2/27/10

The City Kid (Gay Men's Fiction)

The City Kid (Gay Men's Fiction) Review



I first discovered Paul Reidinger's work many years ago with his novel The Best Man. I was astonished by that book. Reidinger took as his subject a near universal experience of gay life which, paradoxically, had been largely ignored by the official gay litterati. Show me a gay man who hasn't experienced at least an infatuation (if not a full on romance) with a closeted guy determined to marry, father children, and pass for straight, and I'll show you a gay man who's only been out of the closet himself for about fifteen minutes. Reidinger's handling of that subject matter is scrupulously honest and at the same time beautifully told. In The City Kid, he once again treads ground multitudes of mature gay men have tread before him. The story of a middle aged gay man entangled in a bizarre relationship with a monumentally confused adolescent can't help but be messy and discomforting, but it's a realistic one. Reidinger doesn't so much create his characters as report the experiences of living, breathing human beings, flawed as they are and boring as they can occasionally be. He tells us the truth about people and relationships. He deals with issues and situations few authors will attempt to write about. They're not glamorous or particularly sexy, and they demand a degree of integrity in their portrayal which many writers simply won't bother to muster. This novel may not be the most entertaining one you'll ever read, but it will be one of the most thought provoking ones. And for fans of The Best Man, there's the additional treat of revisiting the main characters of that novel twenty some years later. If you don't like books that make you think, you probably won't like this one. But if fiction is more than brain candy for you, then you're making a mistake not reading this book.

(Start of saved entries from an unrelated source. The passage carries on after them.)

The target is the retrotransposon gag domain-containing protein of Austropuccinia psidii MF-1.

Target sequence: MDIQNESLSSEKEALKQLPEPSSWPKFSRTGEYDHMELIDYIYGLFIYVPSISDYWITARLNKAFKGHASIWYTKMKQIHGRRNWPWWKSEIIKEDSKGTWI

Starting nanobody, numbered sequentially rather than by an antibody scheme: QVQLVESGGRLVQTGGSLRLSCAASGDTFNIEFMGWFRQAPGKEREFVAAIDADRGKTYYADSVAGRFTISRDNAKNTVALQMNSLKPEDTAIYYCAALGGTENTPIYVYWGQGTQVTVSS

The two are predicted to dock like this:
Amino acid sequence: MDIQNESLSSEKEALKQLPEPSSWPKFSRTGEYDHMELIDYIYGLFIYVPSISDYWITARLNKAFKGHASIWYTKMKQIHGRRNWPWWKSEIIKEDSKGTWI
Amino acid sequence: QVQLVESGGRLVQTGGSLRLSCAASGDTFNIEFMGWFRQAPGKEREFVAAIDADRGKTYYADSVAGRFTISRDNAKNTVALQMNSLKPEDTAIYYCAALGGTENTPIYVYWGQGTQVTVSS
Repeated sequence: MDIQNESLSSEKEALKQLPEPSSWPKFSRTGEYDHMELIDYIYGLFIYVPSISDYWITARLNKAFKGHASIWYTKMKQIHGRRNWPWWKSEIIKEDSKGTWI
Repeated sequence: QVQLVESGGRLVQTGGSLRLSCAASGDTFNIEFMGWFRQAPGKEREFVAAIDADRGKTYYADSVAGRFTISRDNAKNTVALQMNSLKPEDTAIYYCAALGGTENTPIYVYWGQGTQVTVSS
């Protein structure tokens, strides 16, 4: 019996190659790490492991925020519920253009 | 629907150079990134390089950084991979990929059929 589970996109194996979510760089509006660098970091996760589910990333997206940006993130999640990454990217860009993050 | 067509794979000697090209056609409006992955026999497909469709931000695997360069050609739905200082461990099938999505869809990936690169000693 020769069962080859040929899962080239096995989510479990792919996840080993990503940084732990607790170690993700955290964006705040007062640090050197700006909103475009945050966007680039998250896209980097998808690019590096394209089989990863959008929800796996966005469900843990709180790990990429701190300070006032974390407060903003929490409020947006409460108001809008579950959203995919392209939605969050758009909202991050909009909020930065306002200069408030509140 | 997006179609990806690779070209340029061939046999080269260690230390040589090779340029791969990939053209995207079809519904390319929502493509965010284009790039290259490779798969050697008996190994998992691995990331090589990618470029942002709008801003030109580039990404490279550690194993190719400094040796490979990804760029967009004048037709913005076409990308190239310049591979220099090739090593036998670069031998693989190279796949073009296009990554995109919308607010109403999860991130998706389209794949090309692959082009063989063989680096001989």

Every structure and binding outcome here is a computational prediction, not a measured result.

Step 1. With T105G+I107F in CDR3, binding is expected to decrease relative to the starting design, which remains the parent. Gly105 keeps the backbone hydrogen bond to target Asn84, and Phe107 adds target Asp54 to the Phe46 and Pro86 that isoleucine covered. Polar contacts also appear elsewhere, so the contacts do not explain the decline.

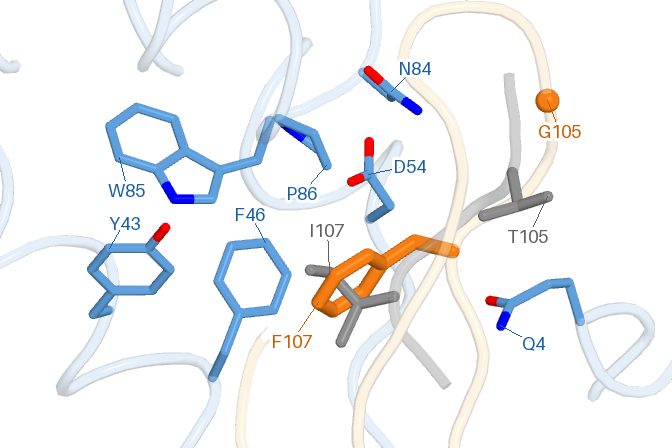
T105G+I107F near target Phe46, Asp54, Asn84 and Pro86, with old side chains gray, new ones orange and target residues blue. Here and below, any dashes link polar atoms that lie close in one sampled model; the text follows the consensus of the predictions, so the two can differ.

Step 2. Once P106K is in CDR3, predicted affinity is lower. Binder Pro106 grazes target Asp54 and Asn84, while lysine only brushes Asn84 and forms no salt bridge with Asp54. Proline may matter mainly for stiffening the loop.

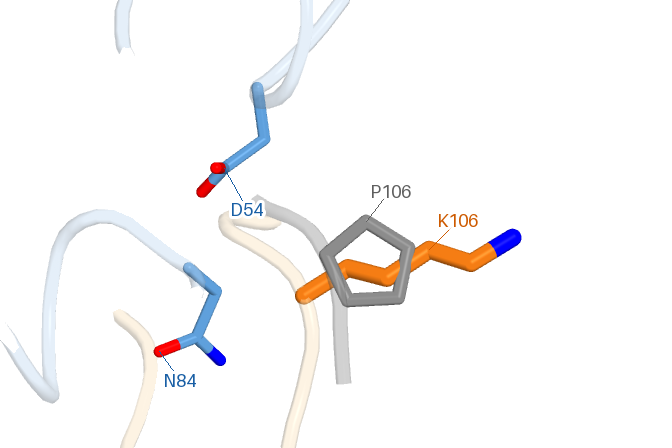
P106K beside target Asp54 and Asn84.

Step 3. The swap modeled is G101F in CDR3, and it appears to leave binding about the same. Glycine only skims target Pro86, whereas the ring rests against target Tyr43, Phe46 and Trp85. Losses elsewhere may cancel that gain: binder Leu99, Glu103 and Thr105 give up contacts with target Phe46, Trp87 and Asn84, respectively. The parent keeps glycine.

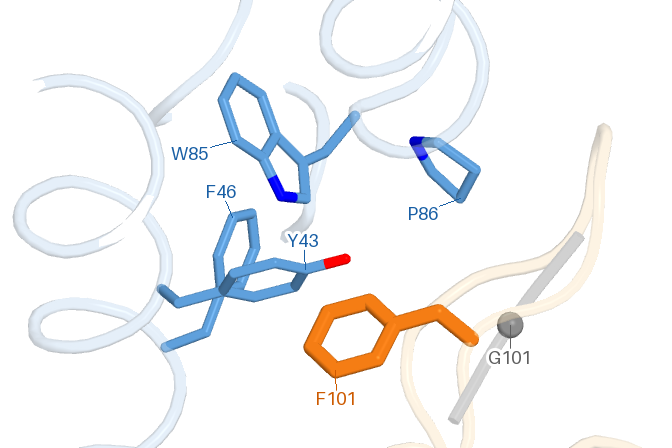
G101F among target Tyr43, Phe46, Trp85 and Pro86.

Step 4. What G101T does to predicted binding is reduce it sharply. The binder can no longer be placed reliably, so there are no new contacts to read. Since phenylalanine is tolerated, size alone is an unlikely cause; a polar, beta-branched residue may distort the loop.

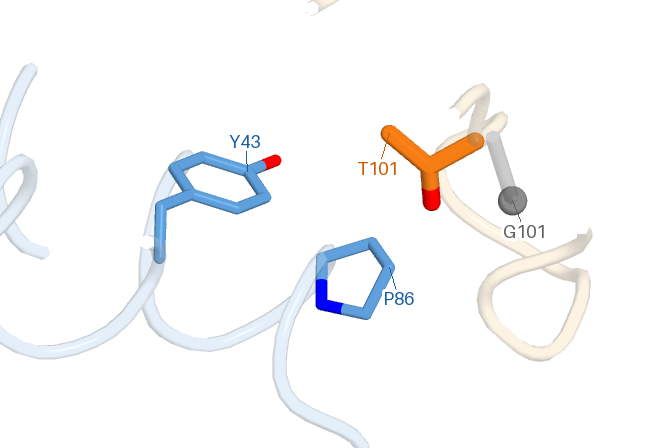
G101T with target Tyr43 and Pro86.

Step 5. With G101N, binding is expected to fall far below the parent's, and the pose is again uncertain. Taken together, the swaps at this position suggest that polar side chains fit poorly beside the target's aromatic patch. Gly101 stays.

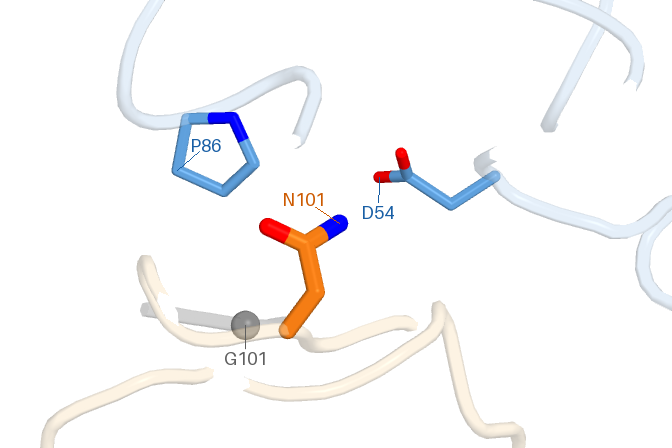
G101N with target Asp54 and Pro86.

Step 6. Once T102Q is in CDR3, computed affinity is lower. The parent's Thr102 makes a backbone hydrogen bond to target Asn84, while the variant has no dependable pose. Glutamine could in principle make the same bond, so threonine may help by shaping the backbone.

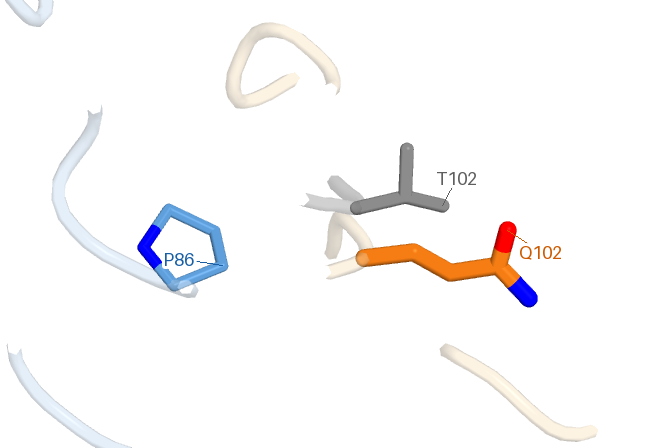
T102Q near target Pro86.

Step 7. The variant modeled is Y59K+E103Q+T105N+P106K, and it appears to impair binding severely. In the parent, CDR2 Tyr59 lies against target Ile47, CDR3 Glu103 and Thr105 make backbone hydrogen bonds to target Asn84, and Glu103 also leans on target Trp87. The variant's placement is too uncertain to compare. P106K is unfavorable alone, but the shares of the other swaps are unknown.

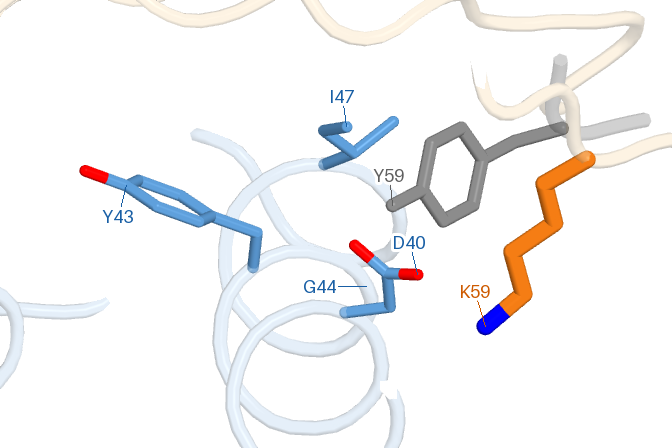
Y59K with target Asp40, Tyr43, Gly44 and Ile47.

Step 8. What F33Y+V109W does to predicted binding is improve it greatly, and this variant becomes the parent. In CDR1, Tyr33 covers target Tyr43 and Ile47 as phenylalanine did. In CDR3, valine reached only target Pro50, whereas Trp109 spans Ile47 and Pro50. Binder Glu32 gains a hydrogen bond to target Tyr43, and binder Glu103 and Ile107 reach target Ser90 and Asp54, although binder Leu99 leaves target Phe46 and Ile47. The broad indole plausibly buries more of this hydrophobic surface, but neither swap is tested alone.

The City Kid (Gay Men's Fiction) Overview


In The City Kid, Guy Griffith, gay, 40, and less than satisfied with the current state of his life, comes to San Francisco like many before him--as a refugee from some intimacy gone disastrously wrong in the huge nation east of the bay. When he meets sixteen-year-old Doug Whitmore on a ridge overlooking a nude beach, he surrenders with pleasure to the boy's radiant adolescent energy. Guy doesn't yet understand how deeply rooted Doug's hurts and confusions are, nor how dangerous they might come to be, and he is not entirely willing to admit, even to himself, how susceptible he is to the fugitive attraction that he and Doug both feel.